The interesting aspect of the post-riots discussion was a dramatic turn around in how marginalised sections in society were discussed. They have been transformed from objects of scorn and revulsion to objects of pity with a touch of Robin Hood style romanticisation. In many ways this development is simply flipsides of the same coins: gormless automatons in need of state intervention to either stop them boozing or eating fatty foods or rioting and looting. Indeed, it is the justification for state intervention in society that the rioters have been drooled over by many liberal-based commentators and some politicians. Far from being radical or exposing malign power structures in society, blaming poverty and renewing demands for increased state intervention in society just about keeps the political class together.

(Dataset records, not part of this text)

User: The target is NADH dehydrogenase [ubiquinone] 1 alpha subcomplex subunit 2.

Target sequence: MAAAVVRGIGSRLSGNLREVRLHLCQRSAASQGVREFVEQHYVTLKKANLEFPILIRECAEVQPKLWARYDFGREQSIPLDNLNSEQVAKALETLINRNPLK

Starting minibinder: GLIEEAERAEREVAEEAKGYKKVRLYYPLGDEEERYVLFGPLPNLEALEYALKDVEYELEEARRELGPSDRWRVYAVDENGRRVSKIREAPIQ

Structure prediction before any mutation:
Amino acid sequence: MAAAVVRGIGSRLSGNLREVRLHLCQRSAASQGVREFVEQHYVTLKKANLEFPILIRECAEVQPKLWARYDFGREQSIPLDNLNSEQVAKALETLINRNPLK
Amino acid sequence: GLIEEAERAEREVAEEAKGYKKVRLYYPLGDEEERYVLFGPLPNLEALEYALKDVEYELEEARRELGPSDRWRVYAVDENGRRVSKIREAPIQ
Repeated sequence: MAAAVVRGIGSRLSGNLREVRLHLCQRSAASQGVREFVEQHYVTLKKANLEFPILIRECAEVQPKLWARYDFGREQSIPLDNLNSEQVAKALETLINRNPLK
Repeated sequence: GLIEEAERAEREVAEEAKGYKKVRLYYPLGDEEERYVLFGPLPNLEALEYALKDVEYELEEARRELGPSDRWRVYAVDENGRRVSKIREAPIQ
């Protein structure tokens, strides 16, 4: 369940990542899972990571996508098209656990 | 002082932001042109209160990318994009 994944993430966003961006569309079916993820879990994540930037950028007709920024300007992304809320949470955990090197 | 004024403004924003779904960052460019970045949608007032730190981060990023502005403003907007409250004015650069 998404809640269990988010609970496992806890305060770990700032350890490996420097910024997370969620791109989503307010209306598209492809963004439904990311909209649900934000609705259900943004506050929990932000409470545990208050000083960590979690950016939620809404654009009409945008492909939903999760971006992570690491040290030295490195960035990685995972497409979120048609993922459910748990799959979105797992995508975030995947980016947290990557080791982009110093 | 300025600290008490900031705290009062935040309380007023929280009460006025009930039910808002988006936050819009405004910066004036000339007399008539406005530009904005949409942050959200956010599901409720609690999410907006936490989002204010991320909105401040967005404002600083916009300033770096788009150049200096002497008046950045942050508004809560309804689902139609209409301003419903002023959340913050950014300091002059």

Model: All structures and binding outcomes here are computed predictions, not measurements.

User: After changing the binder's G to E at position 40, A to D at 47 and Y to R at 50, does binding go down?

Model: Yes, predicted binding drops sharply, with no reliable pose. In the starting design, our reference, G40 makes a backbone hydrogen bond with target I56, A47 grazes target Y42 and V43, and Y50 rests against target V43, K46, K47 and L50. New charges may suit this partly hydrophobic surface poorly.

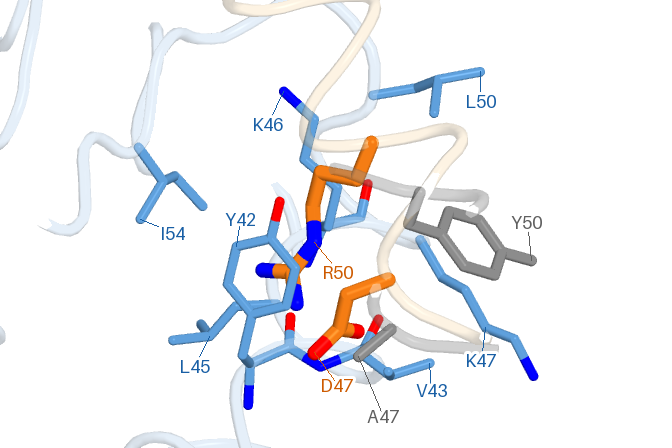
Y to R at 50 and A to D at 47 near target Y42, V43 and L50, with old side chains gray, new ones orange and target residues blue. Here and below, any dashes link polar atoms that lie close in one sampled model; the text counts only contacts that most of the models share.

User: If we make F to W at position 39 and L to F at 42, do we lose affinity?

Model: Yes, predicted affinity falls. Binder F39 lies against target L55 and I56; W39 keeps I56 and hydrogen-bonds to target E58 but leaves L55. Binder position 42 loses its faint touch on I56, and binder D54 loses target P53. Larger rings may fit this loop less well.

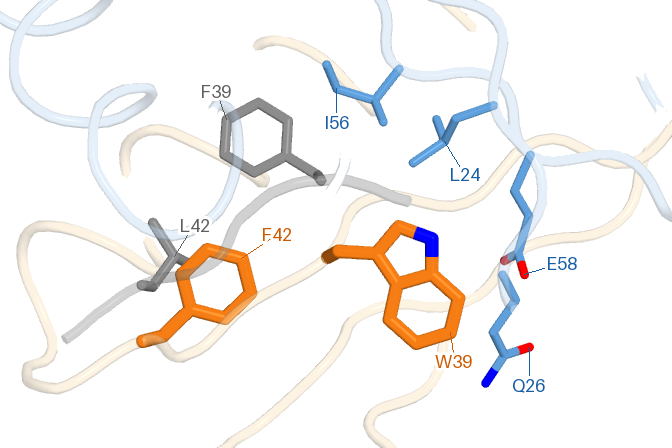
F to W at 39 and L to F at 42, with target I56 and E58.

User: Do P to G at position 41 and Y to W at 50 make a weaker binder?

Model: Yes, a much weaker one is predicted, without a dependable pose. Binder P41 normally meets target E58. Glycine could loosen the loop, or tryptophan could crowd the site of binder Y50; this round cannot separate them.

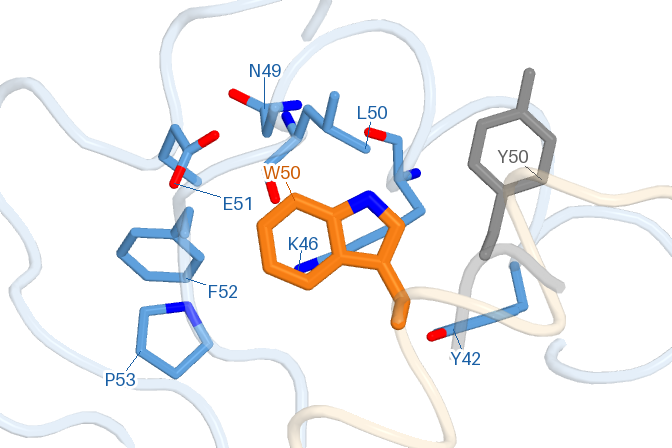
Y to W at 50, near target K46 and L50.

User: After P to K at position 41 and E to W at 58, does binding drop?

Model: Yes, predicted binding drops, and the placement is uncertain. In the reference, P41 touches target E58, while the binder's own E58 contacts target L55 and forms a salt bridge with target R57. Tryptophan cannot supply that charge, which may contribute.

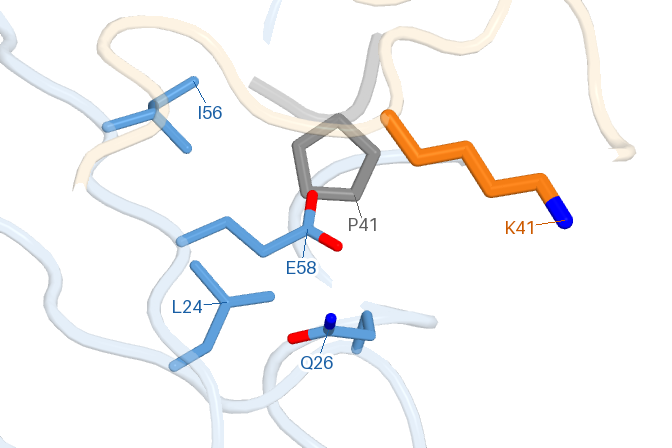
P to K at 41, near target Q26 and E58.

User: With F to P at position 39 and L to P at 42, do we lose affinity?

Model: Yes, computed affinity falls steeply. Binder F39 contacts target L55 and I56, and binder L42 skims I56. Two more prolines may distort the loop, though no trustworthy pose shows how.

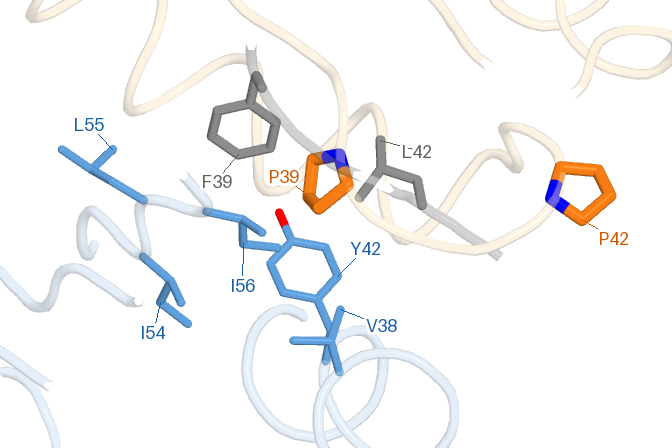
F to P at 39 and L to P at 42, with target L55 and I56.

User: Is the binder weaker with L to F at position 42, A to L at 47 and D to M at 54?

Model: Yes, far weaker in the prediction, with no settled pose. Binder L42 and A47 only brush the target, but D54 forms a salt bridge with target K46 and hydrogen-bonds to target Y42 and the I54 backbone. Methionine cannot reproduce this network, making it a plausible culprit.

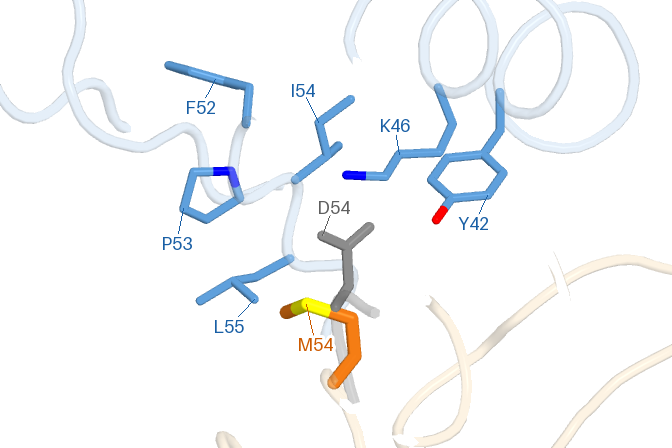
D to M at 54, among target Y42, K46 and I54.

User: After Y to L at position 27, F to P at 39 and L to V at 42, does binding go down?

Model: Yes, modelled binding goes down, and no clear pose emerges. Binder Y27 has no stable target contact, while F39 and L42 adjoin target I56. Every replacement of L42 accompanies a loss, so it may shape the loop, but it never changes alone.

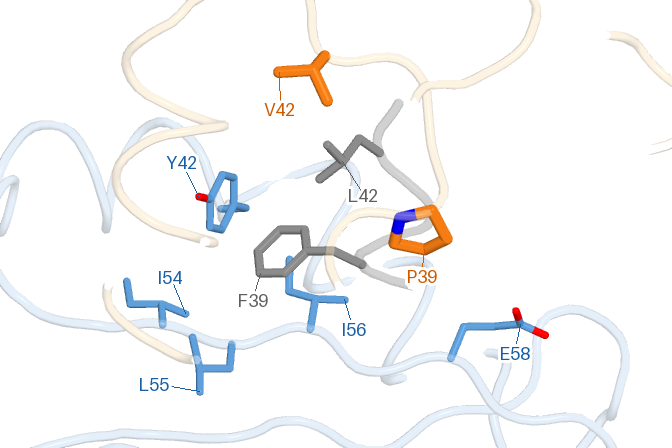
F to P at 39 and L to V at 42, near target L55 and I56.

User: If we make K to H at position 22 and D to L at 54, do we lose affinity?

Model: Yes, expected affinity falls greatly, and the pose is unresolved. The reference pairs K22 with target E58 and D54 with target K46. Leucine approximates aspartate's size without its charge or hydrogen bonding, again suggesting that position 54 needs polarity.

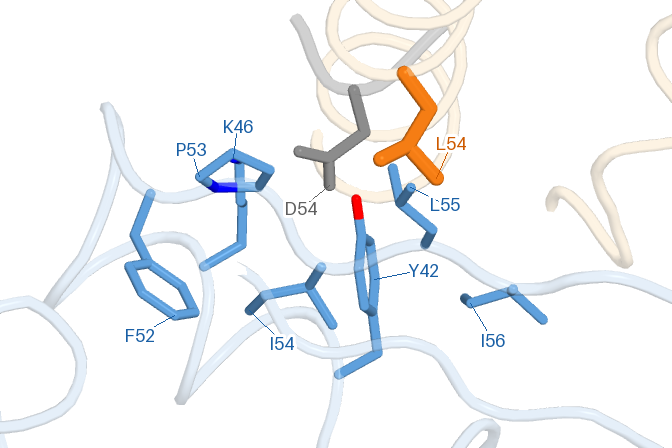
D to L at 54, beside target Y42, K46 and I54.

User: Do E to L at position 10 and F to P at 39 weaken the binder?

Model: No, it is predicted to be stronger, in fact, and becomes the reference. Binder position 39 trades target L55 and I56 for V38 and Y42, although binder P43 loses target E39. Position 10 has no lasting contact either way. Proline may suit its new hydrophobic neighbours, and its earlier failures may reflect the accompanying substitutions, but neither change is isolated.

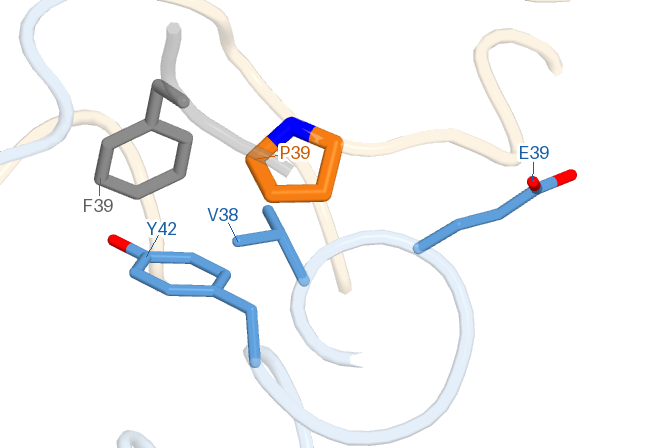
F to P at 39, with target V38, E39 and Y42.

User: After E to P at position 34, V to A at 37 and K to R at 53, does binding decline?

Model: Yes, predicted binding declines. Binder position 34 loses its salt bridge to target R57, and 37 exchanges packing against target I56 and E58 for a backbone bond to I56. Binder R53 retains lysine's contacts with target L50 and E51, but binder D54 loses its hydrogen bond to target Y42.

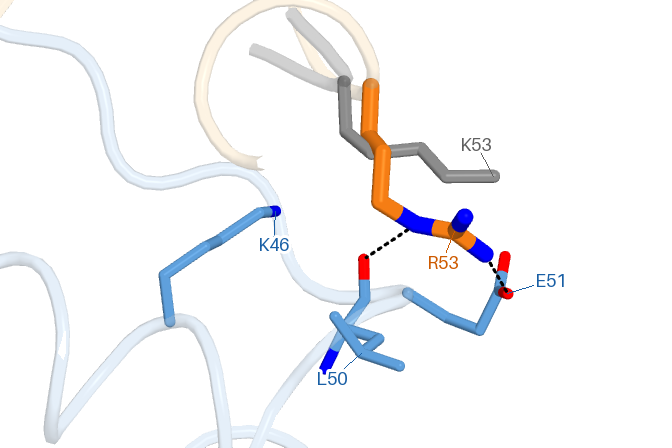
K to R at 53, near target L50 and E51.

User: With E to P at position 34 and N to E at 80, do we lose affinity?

For liberal-leftists, increased welfare is seen as a blow against free-marketeering or the Tories austerity measures. This isn’t Social Democracy as it was understood in the post-war period, but the fatalistic, controlling and authoritarian version of social democracy that was pioneered by New Labour in the nineties and which never went away under the Coalition Government. Although Cameron’s Conservatives had good instincts on the agency destroying aspect of the state, their empting out of cohering political beliefs means they’ve had to rely on instrumental bureaucracy as a way of connecting with society. Bereft of traditional conservative values - whether on nationalism, personal responsibility or the family - and with nothing to replace it, holding society together through targets rather than beliefs always gets the better of them. As a consequence, there is an instinctive hostility towards personal autonomy in case individuals exist outside these points of connection and thus influence with what remains of the political class.

The problem here, of course, is that the state intervening further in society, usually on the basis of promoting fatalism, is only going to exacerbate the destructive trends that lead to last Augusts’ riots. The more that the state promotes incapacity, helplessness and therapeutic ‘you are damaged’ rhetoric, the less young people will be able to act in a creative, purposeful, morally autonomous way. The riots didn’t expose the dangers of material deprivation or material envy, but it did expose how destructive the culture of assertive victimhood and grievances has become these past 10 years. If there is anything positive to come out of a discussion on the riots, it should be a serious re-think on officialdoms attitudes towards therapeutic values.